Among the characteristics of RNA that suggest its original prominence are that:

Although alternative chemical paths to life have been proposed, and RNA-based life may not have been the first life to exist, the RNA world hypothesis seems to be the most favored abiogenesis paradigm. However, even proponents agree that there is still not conclusive evidence to completely falsify other paradigms and hypotheses. Regardless of its plausibility in a prebiotic scenario, the RNA world can serve as a model system for studying the origin of life.

If the RNA world existed, it was probably followed by an age characterized by the evolution of ribonucleoproteins (RNP world), which in turn ushered in the era of DNA and longer proteins. DNA has greater stability and durability than RNA, which may explain why it became the predominant information storage molecule. Protein enzymes may have replaced RNA-based ribozymes as biocatalysts because the greater abundance and diversity of the monomers of which they are built makes them more versatile. As some cofactors contain both nucleotide and amino-acid characteristics, it may be that amino acids, peptides, and finally proteins initially were cofactors for ribozymes.

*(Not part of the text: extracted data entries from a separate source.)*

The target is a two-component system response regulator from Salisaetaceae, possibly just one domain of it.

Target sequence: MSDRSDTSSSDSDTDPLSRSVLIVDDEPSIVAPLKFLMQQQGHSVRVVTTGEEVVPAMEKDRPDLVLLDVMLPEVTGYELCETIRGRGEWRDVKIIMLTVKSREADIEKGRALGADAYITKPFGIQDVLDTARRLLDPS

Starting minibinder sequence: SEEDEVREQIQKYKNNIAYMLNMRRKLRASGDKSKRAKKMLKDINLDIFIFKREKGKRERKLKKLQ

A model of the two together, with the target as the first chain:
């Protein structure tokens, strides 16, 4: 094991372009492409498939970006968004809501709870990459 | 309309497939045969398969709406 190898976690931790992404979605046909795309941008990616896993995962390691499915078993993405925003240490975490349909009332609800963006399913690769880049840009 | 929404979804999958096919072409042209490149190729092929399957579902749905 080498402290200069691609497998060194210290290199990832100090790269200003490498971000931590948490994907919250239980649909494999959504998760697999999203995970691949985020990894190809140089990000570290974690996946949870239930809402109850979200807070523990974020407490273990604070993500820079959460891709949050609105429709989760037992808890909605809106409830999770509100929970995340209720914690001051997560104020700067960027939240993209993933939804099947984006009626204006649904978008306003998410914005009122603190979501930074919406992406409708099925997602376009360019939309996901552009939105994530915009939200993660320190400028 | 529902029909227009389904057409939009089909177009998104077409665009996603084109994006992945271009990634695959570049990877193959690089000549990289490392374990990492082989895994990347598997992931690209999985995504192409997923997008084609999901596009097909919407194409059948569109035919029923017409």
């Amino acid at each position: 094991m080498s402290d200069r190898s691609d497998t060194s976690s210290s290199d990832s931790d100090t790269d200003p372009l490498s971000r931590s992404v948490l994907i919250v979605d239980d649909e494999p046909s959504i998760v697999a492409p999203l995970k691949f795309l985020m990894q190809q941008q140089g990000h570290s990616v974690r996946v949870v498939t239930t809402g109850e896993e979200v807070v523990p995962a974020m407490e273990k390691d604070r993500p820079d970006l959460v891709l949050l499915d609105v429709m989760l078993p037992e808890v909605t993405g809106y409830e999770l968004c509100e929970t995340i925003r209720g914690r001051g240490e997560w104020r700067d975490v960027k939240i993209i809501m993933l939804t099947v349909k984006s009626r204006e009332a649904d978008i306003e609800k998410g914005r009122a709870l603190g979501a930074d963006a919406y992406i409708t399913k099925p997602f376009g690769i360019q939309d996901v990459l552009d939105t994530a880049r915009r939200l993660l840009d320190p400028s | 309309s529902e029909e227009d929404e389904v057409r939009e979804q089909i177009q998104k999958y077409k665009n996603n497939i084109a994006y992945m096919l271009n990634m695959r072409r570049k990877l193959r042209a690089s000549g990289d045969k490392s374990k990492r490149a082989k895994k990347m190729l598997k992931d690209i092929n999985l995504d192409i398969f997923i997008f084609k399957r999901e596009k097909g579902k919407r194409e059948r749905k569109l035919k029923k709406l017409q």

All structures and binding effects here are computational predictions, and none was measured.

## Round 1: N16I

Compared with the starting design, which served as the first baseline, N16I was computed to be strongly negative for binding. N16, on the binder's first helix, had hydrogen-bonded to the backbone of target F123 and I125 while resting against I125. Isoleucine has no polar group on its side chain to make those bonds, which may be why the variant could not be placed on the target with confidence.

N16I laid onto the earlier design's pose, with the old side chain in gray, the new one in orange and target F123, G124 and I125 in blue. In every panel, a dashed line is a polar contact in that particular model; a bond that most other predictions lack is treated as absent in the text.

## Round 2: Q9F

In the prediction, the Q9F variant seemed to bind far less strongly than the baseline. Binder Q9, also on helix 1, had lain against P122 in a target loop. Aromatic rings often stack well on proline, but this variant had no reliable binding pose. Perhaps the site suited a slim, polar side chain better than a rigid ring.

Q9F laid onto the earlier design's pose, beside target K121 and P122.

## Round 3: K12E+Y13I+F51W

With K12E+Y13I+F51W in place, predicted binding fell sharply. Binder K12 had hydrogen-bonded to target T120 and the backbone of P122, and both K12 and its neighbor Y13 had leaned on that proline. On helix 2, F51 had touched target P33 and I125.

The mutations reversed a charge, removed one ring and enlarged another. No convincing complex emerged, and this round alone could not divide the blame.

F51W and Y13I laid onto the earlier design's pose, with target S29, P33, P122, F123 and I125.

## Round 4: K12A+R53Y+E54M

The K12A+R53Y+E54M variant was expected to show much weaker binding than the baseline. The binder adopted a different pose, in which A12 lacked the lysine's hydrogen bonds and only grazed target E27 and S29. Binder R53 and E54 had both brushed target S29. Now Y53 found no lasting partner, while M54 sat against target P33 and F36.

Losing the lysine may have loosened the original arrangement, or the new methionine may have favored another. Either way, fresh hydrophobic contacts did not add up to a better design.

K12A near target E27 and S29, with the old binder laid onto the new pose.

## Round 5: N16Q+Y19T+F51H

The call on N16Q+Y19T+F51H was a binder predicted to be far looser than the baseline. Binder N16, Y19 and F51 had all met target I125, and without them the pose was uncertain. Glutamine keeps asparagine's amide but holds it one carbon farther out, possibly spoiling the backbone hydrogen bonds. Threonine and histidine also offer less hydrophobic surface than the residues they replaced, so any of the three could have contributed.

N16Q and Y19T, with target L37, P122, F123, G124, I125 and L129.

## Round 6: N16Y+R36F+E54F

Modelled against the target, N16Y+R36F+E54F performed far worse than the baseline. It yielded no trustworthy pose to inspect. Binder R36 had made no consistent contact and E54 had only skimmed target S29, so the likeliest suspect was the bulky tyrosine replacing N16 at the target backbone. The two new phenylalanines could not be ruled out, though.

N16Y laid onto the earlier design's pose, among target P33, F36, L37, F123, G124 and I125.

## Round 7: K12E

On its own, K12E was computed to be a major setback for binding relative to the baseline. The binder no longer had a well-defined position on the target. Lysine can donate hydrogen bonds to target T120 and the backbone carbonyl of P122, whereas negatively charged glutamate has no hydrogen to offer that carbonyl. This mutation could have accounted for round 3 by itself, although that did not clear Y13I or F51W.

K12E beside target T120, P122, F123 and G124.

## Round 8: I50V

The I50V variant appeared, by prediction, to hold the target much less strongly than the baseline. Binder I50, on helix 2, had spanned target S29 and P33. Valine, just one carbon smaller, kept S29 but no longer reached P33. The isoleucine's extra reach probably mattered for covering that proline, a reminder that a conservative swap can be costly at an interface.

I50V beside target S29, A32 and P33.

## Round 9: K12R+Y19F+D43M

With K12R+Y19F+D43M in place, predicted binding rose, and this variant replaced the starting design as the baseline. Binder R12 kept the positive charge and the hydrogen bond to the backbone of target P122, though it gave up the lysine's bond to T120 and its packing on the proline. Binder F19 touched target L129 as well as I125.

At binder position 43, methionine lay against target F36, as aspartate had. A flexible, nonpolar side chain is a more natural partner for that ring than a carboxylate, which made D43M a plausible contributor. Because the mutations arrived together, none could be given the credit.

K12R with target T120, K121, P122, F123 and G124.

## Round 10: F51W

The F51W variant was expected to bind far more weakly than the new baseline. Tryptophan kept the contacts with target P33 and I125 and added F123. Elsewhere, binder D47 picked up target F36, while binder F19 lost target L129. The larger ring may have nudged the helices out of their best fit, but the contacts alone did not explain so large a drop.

One of the challenges in studying abiogenesis is that the system of reproduction and metabolism utilized by all extant life involves three distinct types of interdependent macromolecules (DNA, RNA, and proteins), none of which can function and reproduce without the others, the classic chicken-and-egg paradox. This suggests that life could not have arisen in its current form, which has led researchers to hypothesize mechanisms whereby the current system might have arisen from a simpler precursor system. American molecular biologist Alexander Rich was the first to posit a coherent hypothesis on the origin of nucleotides as precursors of life. In an article he contributed to a volume issued in honor of Nobel-laureate physiologist Albert Szent-Györgyi, he explained that the primitive Earth's environment could have produced RNA molecules (polynucleotide monomers) that eventually acquired enzymatic and self-replicating functions.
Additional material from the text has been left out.